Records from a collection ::
========
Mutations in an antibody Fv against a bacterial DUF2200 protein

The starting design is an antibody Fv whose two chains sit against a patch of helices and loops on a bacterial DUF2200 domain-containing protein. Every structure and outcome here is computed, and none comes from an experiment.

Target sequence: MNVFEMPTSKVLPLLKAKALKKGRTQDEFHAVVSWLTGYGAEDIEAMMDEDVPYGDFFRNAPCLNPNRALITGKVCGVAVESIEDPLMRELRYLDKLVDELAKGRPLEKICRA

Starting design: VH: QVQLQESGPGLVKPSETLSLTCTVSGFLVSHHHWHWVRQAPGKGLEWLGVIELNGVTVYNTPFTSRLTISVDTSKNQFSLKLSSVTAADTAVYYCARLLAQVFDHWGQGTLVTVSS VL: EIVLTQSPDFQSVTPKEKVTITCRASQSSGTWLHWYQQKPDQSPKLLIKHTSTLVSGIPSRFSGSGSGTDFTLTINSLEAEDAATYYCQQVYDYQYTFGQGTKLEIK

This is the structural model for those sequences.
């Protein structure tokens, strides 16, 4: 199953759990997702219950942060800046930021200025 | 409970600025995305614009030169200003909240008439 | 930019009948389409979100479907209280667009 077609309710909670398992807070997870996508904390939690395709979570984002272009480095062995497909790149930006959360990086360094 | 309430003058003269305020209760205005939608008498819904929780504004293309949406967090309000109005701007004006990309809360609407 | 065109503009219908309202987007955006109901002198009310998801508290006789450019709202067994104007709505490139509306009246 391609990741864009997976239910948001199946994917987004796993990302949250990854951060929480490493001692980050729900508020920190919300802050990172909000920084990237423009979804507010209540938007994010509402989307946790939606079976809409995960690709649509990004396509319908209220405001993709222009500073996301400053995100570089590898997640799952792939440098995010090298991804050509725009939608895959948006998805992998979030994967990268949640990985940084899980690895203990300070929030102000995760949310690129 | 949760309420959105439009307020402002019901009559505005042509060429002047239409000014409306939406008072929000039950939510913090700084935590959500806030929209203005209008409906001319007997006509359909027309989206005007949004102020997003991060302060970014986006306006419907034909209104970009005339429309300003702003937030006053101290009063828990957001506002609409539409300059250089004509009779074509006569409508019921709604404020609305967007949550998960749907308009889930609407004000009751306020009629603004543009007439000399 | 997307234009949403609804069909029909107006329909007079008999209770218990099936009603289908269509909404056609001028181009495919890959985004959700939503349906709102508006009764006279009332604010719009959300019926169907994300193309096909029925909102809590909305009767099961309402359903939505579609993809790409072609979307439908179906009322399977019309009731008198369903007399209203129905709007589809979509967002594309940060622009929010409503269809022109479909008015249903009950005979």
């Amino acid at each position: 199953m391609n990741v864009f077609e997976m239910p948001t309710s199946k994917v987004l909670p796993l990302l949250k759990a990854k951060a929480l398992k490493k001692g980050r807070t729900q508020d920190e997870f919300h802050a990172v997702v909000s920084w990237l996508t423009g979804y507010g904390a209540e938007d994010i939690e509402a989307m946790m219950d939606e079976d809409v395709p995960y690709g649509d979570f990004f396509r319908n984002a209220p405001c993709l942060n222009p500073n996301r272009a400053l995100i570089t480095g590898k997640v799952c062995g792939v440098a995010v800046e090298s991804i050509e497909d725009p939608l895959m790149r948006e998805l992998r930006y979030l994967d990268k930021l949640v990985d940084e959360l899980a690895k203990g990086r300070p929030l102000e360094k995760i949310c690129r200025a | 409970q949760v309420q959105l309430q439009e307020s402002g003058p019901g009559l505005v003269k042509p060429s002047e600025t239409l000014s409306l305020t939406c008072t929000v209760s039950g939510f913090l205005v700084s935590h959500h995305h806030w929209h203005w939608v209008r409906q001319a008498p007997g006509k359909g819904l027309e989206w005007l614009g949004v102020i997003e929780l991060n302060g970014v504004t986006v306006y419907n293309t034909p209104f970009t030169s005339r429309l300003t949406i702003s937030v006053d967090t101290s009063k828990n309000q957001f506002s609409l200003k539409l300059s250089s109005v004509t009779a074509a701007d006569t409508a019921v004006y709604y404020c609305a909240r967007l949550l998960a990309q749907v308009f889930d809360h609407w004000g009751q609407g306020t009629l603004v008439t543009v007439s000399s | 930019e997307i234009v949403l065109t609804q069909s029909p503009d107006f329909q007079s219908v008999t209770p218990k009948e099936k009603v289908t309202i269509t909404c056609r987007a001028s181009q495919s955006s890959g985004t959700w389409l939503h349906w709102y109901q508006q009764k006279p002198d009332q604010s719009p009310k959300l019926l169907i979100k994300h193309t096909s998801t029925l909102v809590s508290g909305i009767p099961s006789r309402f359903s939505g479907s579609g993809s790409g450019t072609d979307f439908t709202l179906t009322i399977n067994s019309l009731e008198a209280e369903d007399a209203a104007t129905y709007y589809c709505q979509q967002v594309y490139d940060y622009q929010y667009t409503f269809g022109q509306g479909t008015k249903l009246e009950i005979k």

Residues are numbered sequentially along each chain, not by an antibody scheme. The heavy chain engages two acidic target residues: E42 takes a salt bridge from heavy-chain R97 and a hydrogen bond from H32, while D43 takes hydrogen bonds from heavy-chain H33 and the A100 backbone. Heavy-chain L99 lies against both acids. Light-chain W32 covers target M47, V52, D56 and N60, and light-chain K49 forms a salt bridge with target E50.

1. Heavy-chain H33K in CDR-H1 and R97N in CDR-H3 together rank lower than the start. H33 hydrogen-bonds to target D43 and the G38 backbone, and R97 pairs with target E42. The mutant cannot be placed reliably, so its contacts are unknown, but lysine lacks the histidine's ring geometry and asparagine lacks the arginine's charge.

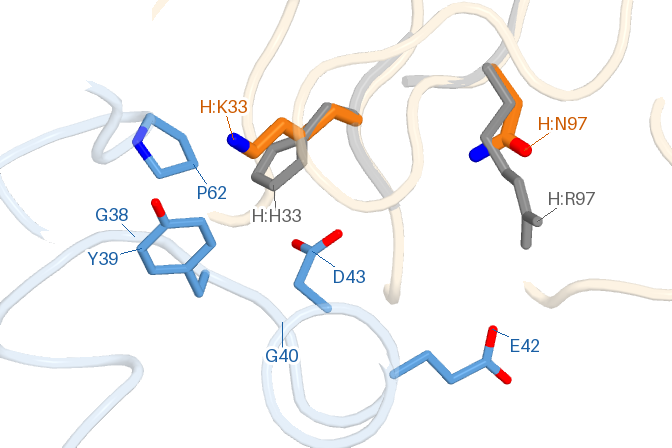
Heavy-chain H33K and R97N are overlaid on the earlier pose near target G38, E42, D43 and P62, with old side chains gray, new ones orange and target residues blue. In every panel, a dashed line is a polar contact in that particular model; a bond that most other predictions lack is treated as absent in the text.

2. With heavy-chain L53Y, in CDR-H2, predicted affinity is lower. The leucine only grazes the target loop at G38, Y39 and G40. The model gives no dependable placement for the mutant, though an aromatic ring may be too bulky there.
========
Goal of the exercise :: Go through the entries above and write them out again exactly, images left behind.

Answer section ::
Mutations in an antibody Fv against a bacterial DUF2200 protein

The starting design is an antibody Fv whose two chains sit against a patch of helices and loops on a bacterial DUF2200 domain-containing protein. Every structure and outcome here is computed, and none comes from an experiment.

Target sequence: MNVFEMPTSKVLPLLKAKALKKGRTQDEFHAVVSWLTGYGAEDIEAMMDEDVPYGDFFRNAPCLNPNRALITGKVCGVAVESIEDPLMRELRYLDKLVDELAKGRPLEKICRA

Starting design: VH: QVQLQESGPGLVKPSETLSLTCTVSGFLVSHHHWHWVRQAPGKGLEWLGVIELNGVTVYNTPFTSRLTISVDTSKNQFSLKLSSVTAADTAVYYCARLLAQVFDHWGQGTLVTVSS VL: EIVLTQSPDFQSVTPKEKVTITCRASQSSGTWLHWYQQKPDQSPKLLIKHTSTLVSGIPSRFSGSGSGTDFTLTINSLEAEDAATYYCQQVYDYQYTFGQGTKLEIK

This is the structural model for those sequences.
């Protein structure tokens, strides 16, 4: 199953759990997702219950942060800046930021200025 | 409970600025995305614009030169200003909240008439 | 930019009948389409979100479907209280667009 077609309710909670398992807070997870996508904390939690395709979570984002272009480095062995497909790149930006959360990086360094 | 309430003058003269305020209760205005939608008498819904929780504004293309949406967090309000109005701007004006990309809360609407 | 065109503009219908309202987007955006109901002198009310998801508290006789450019709202067994104007709505490139509306009246 391609990741864009997976239910948001199946994917987004796993990302949250990854951060929480490493001692980050729900508020920190919300802050990172909000920084990237423009979804507010209540938007994010509402989307946790939606079976809409995960690709649509990004396509319908209220405001993709222009500073996301400053995100570089590898997640799952792939440098995010090298991804050509725009939608895959948006998805992998979030994967990268949640990985940084899980690895203990300070929030102000995760949310690129 | 949760309420959105439009307020402002019901009559505005042509060429002047239409000014409306939406008072929000039950939510913090700084935590959500806030929209203005209008409906001319007997006509359909027309989206005007949004102020997003991060302060970014986006306006419907034909209104970009005339429309300003702003937030006053101290009063828990957001506002609409539409300059250089004509009779074509006569409508019921709604404020609305967007949550998960749907308009889930609407004000009751306020009629603004543009007439000399 | 997307234009949403609804069909029909107006329909007079008999209770218990099936009603289908269509909404056609001028181009495919890959985004959700939503349906709102508006009764006279009332604010719009959300019926169907994300193309096909029925909102809590909305009767099961309402359903939505579609993809790409072609979307439908179906009322399977019309009731008198369903007399209203129905709007589809979509967002594309940060622009929010409503269809022109479909008015249903009950005979």
């Amino acid at each position: 199953m391609n990741v864009f077609e997976m239910p948001t309710s199946k994917v987004l909670p796993l990302l949250k759990a990854k951060a929480l398992k490493k001692g980050r807070t729900q508020d920190e997870f919300h802050a990172v997702v909000s920084w990237l996508t423009g979804y507010g904390a209540e938007d994010i939690e509402a989307m946790m219950d939606e079976d809409v395709p995960y690709g649509d979570f990004f396509r319908n984002a209220p405001c993709l942060n222009p500073n996301r272009a400053l995100i570089t480095g590898k997640v799952c062995g792939v440098a995010v800046e090298s991804i050509e497909d725009p939608l895959m790149r948006e998805l992998r930006y979030l994967d990268k930021l949640v990985d940084e959360l899980a690895k203990g990086r300070p929030l102000e360094k995760i949310c690129r200025a | 409970q949760v309420q959105l309430q439009e307020s402002g003058p019901g009559l505005v003269k042509p060429s002047e600025t239409l000014s409306l305020t939406c008072t929000v209760s039950g939510f913090l205005v700084s935590h959500h995305h806030w929209h203005w939608v209008r409906q001319a008498p007997g006509k359909g819904l027309e989206w005007l614009g949004v102020i997003e929780l991060n302060g970014v504004t986006v306006y419907n293309t034909p209104f970009t030169s005339r429309l300003t949406i702003s937030v006053d967090t101290s009063k828990n309000q957001f506002s609409l200003k539409l300059s250089s109005v004509t009779a074509a701007d006569t409508a019921v004006y709604y404020c609305a909240r967007l949550l998960a990309q749907v308009f889930d809360h609407w004000g009751q609407g306020t009629l603004v008439t543009v007439s000399s | 930019e997307i234009v949403l065109t609804q069909s029909p503009d107006f329909q007079s219908v008999t209770p218990k009948e099936k009603v289908t309202i269509t909404c056609r987007a001028s181009q495919s955006s890959g985004t959700w389409l939503h349906w709102y109901q508006q009764k006279p002198d009332q604010s719009p009310k959300l019926l169907i979100k994300h193309t096909s998801t029925l909102v809590s508290g909305i009767p099961s006789r309402f359903s939505g479907s579609g993809s790409g450019t072609d979307f439908t709202l179906t009322i399977n067994s019309l009731e008198a209280e369903d007399a209203a104007t129905y709007y589809c709505q979509q967002v594309y490139d940060y622009q929010y667009t409503f269809g022109q509306g479909t008015k249903l009246e009950i005979k």

Residues are numbered sequentially along each chain, not by an antibody scheme. The heavy chain engages two acidic target residues: E42 takes a salt bridge from heavy-chain R97 and a hydrogen bond from H32, while D43 takes hydrogen bonds from heavy-chain H33 and the A100 backbone. Heavy-chain L99 lies against both acids. Light-chain W32 covers target M47, V52, D56 and N60, and light-chain K49 forms a salt bridge with target E50.

1. Heavy-chain H33K in CDR-H1 and R97N in CDR-H3 together rank lower than the start. H33 hydrogen-bonds to target D43 and the G38 backbone, and R97 pairs with target E42. The mutant cannot be placed reliably, so its contacts are unknown, but lysine lacks the histidine's ring geometry and asparagine lacks the arginine's charge.

Heavy-chain H33K and R97N are overlaid on the earlier pose near target G38, E42, D43 and P62, with old side chains gray, new ones orange and target residues blue. In every panel, a dashed line is a polar contact in that particular model; a bond that most other predictions lack is treated as absent in the text.

2. With heavy-chain L53Y, in CDR-H2, predicted affinity is lower. The leucine only grazes the target loop at G38, Y39 and G40. The model gives no dependable placement for the mutant, though an aromatic ring may be too bulky there.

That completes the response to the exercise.